Prompt:
Images are to be left out when the records below are printed word for word.

------------

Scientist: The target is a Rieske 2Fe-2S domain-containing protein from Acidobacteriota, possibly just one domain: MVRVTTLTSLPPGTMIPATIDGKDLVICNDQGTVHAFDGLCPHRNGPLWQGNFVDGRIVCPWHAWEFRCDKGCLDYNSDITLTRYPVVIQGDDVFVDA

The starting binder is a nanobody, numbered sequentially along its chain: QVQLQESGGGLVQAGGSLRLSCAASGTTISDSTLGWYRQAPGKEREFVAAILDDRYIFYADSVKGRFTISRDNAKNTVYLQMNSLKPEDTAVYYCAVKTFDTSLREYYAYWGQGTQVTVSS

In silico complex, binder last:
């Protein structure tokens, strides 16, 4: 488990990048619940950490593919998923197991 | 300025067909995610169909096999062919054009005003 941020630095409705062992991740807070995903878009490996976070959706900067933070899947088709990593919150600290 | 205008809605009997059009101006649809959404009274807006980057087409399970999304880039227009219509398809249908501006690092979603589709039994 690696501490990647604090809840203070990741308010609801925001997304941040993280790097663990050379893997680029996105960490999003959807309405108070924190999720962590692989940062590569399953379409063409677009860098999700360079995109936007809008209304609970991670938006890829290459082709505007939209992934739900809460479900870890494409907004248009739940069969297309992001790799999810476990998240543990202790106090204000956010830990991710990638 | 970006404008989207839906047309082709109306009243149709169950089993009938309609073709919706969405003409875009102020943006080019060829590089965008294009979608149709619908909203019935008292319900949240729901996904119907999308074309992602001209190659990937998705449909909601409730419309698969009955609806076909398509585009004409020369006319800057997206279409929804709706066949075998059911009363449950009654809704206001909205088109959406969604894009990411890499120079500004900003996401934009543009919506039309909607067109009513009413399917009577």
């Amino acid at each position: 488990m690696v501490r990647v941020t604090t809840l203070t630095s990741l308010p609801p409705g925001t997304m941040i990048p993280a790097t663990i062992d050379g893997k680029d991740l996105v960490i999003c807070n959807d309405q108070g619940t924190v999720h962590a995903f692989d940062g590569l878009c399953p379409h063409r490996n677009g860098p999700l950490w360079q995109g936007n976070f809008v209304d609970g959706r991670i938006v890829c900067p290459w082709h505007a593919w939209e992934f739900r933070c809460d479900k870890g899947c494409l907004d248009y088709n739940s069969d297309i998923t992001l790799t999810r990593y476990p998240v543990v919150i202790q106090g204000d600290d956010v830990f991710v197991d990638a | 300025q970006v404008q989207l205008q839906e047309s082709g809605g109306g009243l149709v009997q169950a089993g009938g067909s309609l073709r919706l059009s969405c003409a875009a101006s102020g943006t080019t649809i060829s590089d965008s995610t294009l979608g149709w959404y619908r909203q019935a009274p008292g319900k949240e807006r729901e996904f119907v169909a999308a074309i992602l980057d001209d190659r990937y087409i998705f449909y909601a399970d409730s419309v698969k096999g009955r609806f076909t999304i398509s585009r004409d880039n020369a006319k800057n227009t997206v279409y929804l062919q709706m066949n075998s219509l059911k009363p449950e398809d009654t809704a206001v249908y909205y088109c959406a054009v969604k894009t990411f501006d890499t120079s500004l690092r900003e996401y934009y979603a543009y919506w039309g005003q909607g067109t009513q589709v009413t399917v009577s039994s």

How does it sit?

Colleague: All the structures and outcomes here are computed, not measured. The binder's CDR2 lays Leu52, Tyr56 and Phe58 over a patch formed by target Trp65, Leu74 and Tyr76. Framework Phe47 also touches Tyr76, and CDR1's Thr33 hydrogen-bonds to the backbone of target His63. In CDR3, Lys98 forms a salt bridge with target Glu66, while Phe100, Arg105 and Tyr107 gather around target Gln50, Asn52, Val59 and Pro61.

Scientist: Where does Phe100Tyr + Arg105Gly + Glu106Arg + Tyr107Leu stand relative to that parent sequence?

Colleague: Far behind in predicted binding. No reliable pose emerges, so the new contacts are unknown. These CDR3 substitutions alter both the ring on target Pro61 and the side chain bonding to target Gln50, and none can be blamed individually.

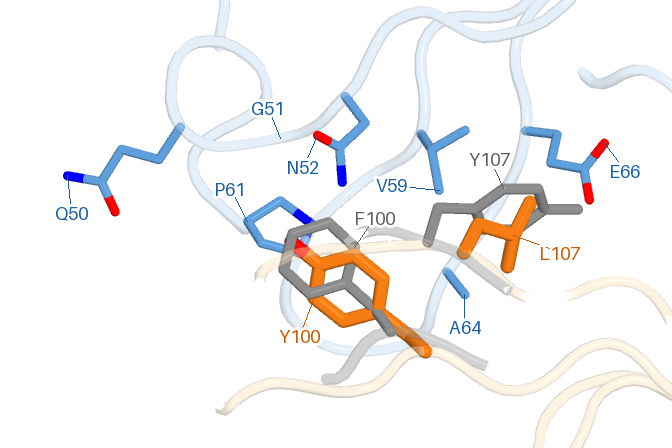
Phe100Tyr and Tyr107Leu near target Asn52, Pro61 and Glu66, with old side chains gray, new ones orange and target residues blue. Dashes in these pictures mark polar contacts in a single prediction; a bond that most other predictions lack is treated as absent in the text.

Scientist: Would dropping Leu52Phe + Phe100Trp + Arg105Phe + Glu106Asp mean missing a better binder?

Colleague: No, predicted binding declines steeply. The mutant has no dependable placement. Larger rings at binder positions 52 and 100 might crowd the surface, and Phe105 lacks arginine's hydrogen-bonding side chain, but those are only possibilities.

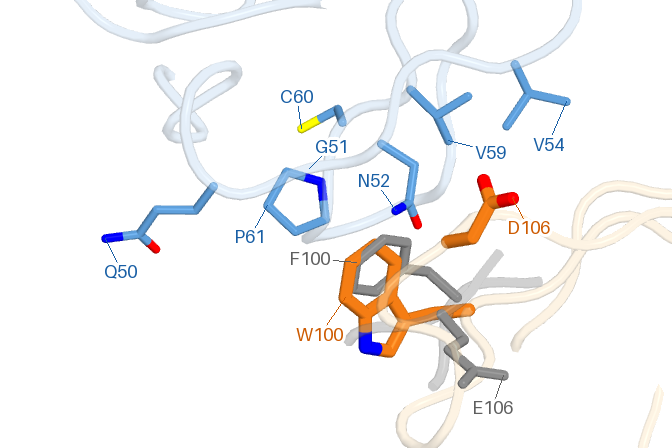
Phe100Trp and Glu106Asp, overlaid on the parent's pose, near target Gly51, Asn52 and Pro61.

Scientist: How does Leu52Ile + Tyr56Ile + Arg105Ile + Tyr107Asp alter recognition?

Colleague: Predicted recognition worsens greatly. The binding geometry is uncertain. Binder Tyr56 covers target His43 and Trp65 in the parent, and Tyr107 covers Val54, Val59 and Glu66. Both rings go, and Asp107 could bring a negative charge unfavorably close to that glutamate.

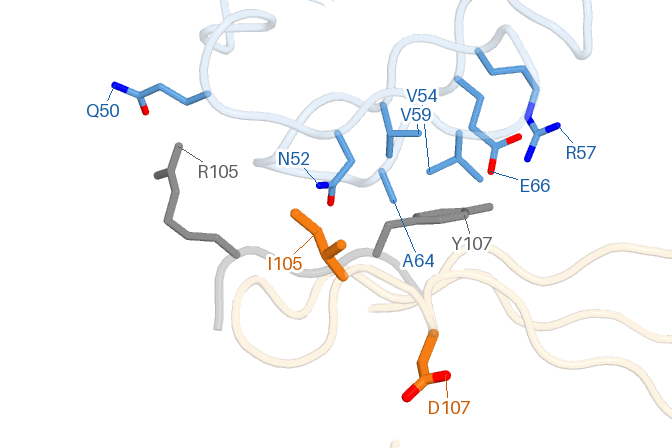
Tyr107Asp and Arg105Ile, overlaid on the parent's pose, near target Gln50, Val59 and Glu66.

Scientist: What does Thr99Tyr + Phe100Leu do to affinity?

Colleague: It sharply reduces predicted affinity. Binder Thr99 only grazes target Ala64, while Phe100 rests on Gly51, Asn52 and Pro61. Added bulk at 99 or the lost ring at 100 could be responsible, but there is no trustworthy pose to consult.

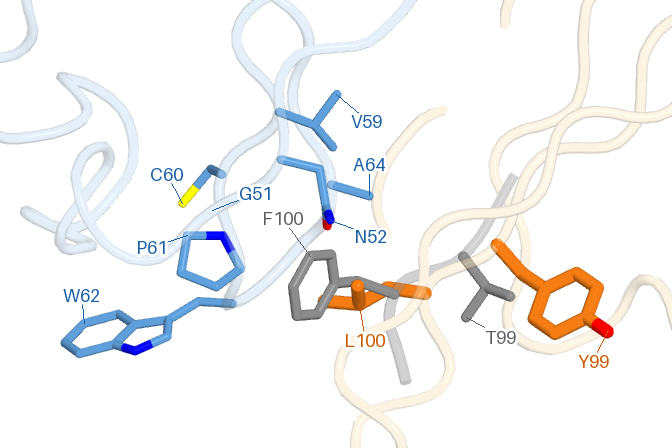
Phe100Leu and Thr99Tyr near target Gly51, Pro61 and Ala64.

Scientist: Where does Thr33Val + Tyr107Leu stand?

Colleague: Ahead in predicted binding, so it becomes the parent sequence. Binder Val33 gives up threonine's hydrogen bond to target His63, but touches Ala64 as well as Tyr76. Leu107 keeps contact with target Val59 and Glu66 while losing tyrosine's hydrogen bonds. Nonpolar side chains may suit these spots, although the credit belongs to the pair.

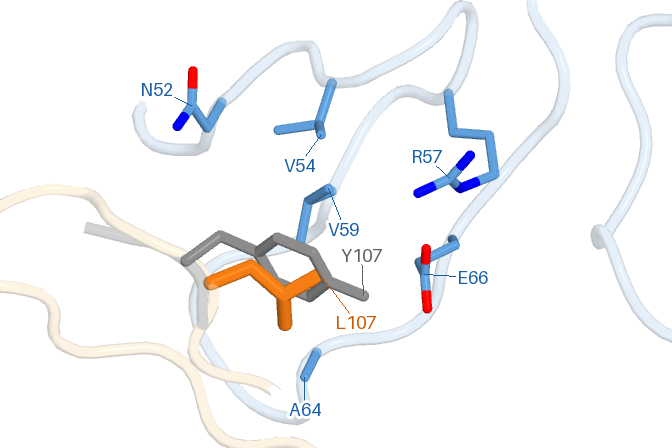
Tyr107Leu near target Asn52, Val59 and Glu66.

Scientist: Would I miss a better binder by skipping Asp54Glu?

------------

Answer space:
Scientist: The target is a Rieske 2Fe-2S domain-containing protein from Acidobacteriota, possibly just one domain: MVRVTTLTSLPPGTMIPATIDGKDLVICNDQGTVHAFDGLCPHRNGPLWQGNFVDGRIVCPWHAWEFRCDKGCLDYNSDITLTRYPVVIQGDDVFVDA

The starting binder is a nanobody, numbered sequentially along its chain: QVQLQESGGGLVQAGGSLRLSCAASGTTISDSTLGWYRQAPGKEREFVAAILDDRYIFYADSVKGRFTISRDNAKNTVYLQMNSLKPEDTAVYYCAVKTFDTSLREYYAYWGQGTQVTVSS

In silico complex, binder last:
């Protein structure tokens, strides 16, 4: 488990990048619940950490593919998923197991 | 300025067909995610169909096999062919054009005003 941020630095409705062992991740807070995903878009490996976070959706900067933070899947088709990593919150600290 | 205008809605009997059009101006649809959404009274807006980057087409399970999304880039227009219509398809249908501006690092979603589709039994 690696501490990647604090809840203070990741308010609801925001997304941040993280790097663990050379893997680029996105960490999003959807309405108070924190999720962590692989940062590569399953379409063409677009860098999700360079995109936007809008209304609970991670938006890829290459082709505007939209992934739900809460479900870890494409907004248009739940069969297309992001790799999810476990998240543990202790106090204000956010830990991710990638 | 970006404008989207839906047309082709109306009243149709169950089993009938309609073709919706969405003409875009102020943006080019060829590089965008294009979608149709619908909203019935008292319900949240729901996904119907999308074309992602001209190659990937998705449909909601409730419309698969009955609806076909398509585009004409020369006319800057997206279409929804709706066949075998059911009363449950009654809704206001909205088109959406969604894009990411890499120079500004900003996401934009543009919506039309909607067109009513009413399917009577």
């Amino acid at each position: 488990m690696v501490r990647v941020t604090t809840l203070t630095s990741l308010p609801p409705g925001t997304m941040i990048p993280a790097t663990i062992d050379g893997k680029d991740l996105v960490i999003c807070n959807d309405q108070g619940t924190v999720h962590a995903f692989d940062g590569l878009c399953p379409h063409r490996n677009g860098p999700l950490w360079q995109g936007n976070f809008v209304d609970g959706r991670i938006v890829c900067p290459w082709h505007a593919w939209e992934f739900r933070c809460d479900k870890g899947c494409l907004d248009y088709n739940s069969d297309i998923t992001l790799t999810r990593y476990p998240v543990v919150i202790q106090g204000d600290d956010v830990f991710v197991d990638a | 300025q970006v404008q989207l205008q839906e047309s082709g809605g109306g009243l149709v009997q169950a089993g009938g067909s309609l073709r919706l059009s969405c003409a875009a101006s102020g943006t080019t649809i060829s590089d965008s995610t294009l979608g149709w959404y619908r909203q019935a009274p008292g319900k949240e807006r729901e996904f119907v169909a999308a074309i992602l980057d001209d190659r990937y087409i998705f449909y909601a399970d409730s419309v698969k096999g009955r609806f076909t999304i398509s585009r004409d880039n020369a006319k800057n227009t997206v279409y929804l062919q709706m066949n075998s219509l059911k009363p449950e398809d009654t809704a206001v249908y909205y088109c959406a054009v969604k894009t990411f501006d890499t120079s500004l690092r900003e996401y934009y979603a543009y919506w039309g005003q909607g067109t009513q589709v009413t399917v009577s039994s």

How does it sit?

Colleague: All the structures and outcomes here are computed, not measured. The binder's CDR2 lays Leu52, Tyr56 and Phe58 over a patch formed by target Trp65, Leu74 and Tyr76. Framework Phe47 also touches Tyr76, and CDR1's Thr33 hydrogen-bonds to the backbone of target His63. In CDR3, Lys98 forms a salt bridge with target Glu66, while Phe100, Arg105 and Tyr107 gather around target Gln50, Asn52, Val59 and Pro61.

Scientist: Where does Phe100Tyr + Arg105Gly + Glu106Arg + Tyr107Leu stand relative to that parent sequence?

Colleague: Far behind in predicted binding. No reliable pose emerges, so the new contacts are unknown. These CDR3 substitutions alter both the ring on target Pro61 and the side chain bonding to target Gln50, and none can be blamed individually.

Phe100Tyr and Tyr107Leu near target Asn52, Pro61 and Glu66, with old side chains gray, new ones orange and target residues blue. Dashes in these pictures mark polar contacts in a single prediction; a bond that most other predictions lack is treated as absent in the text.

Scientist: Would dropping Leu52Phe + Phe100Trp + Arg105Phe + Glu106Asp mean missing a better binder?

Colleague: No, predicted binding declines steeply. The mutant has no dependable placement. Larger rings at binder positions 52 and 100 might crowd the surface, and Phe105 lacks arginine's hydrogen-bonding side chain, but those are only possibilities.

Phe100Trp and Glu106Asp, overlaid on the parent's pose, near target Gly51, Asn52 and Pro61.

Scientist: How does Leu52Ile + Tyr56Ile + Arg105Ile + Tyr107Asp alter recognition?

Colleague: Predicted recognition worsens greatly. The binding geometry is uncertain. Binder Tyr56 covers target His43 and Trp65 in the parent, and Tyr107 covers Val54, Val59 and Glu66. Both rings go, and Asp107 could bring a negative charge unfavorably close to that glutamate.

Tyr107Asp and Arg105Ile, overlaid on the parent's pose, near target Gln50, Val59 and Glu66.

Scientist: What does Thr99Tyr + Phe100Leu do to affinity?

Colleague: It sharply reduces predicted affinity. Binder Thr99 only grazes target Ala64, while Phe100 rests on Gly51, Asn52 and Pro61. Added bulk at 99 or the lost ring at 100 could be responsible, but there is no trustworthy pose to consult.

Phe100Leu and Thr99Tyr near target Gly51, Pro61 and Ala64.

Scientist: Where does Thr33Val + Tyr107Leu stand?

Colleague: Ahead in predicted binding, so it becomes the parent sequence. Binder Val33 gives up threonine's hydrogen bond to target His63, but touches Ala64 as well as Tyr76. Leu107 keeps contact with target Val59 and Glu66 while losing tyrosine's hydrogen bonds. Nonpolar side chains may suit these spots, although the credit belongs to the pair.

Tyr107Leu near target Asn52, Val59 and Glu66.

Scientist: Would I miss a better binder by skipping Asp54Glu?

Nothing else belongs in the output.